## WHAT TO DO
Go through the data below. List every line that holds the word "sequence".

[Data records]
—————
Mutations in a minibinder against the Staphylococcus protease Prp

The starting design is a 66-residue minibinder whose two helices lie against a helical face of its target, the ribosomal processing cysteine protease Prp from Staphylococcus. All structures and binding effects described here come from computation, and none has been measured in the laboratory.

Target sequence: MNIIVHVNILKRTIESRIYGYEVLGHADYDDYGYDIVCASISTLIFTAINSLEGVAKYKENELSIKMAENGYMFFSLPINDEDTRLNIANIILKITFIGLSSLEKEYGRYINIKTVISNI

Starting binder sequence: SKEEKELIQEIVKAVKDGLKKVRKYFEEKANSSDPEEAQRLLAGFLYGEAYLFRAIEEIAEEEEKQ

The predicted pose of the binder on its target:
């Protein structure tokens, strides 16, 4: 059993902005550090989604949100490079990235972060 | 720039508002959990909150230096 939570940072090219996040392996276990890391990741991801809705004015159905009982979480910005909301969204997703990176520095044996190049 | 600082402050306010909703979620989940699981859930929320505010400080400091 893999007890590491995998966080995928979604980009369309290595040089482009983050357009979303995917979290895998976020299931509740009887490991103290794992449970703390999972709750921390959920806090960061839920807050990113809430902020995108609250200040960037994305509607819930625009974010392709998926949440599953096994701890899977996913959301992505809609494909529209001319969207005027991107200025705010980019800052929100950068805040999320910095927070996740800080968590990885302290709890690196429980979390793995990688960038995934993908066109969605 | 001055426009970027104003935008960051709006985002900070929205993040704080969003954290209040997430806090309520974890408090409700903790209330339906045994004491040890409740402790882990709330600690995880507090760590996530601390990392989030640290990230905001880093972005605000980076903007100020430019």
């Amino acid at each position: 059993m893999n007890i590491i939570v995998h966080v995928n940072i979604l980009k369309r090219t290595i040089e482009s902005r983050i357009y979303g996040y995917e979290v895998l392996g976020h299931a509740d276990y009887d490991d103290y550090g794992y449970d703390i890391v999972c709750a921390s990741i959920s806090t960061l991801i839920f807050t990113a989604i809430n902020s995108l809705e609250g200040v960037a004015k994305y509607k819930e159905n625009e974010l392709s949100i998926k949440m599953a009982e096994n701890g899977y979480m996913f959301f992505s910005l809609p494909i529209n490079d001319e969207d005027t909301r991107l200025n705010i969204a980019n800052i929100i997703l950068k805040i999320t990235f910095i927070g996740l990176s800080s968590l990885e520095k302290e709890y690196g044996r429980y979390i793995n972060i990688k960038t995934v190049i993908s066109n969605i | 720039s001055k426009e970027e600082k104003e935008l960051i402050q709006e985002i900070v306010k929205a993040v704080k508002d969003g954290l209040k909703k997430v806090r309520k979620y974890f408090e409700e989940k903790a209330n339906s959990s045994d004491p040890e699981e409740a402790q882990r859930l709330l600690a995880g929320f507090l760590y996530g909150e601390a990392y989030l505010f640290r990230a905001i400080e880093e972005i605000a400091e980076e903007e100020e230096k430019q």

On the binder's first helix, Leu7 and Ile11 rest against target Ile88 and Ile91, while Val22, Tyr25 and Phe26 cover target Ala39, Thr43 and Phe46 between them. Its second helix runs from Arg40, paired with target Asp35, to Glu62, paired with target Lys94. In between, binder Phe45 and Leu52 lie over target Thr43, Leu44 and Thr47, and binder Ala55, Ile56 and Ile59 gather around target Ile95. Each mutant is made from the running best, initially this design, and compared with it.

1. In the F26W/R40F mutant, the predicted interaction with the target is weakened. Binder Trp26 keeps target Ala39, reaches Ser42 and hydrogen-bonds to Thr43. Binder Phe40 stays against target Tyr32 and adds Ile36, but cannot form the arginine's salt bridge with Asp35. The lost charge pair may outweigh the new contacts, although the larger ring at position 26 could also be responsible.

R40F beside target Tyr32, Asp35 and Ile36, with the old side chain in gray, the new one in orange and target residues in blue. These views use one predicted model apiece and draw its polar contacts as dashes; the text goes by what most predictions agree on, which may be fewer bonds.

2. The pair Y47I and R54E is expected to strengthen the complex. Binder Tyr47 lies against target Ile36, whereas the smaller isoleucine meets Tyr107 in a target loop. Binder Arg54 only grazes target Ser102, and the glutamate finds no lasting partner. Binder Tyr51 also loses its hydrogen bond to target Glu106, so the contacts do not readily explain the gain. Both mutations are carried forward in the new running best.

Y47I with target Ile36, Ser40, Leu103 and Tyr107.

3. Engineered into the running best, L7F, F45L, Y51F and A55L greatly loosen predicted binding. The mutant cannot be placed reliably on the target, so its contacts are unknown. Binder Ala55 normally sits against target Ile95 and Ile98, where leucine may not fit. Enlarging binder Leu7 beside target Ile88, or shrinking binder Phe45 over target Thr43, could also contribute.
—————
## TASK OUTPUT
Target sequence: MNIIVHVNILKRTIESRIYGYEVLGHADYDDYGYDIVCASISTLIFTAINSLEGVAKYKENELSIKMAENGYMFFSLPINDEDTRLNIANIILKITFIGLSSLEKEYGRYINIKTVISNI
Starting binder sequence: SKEEKELIQEIVKAVKDGLKKVRKYFEEKANSSDPEEAQRLLAGFLYGEAYLFRAIEEIAEEEEKQ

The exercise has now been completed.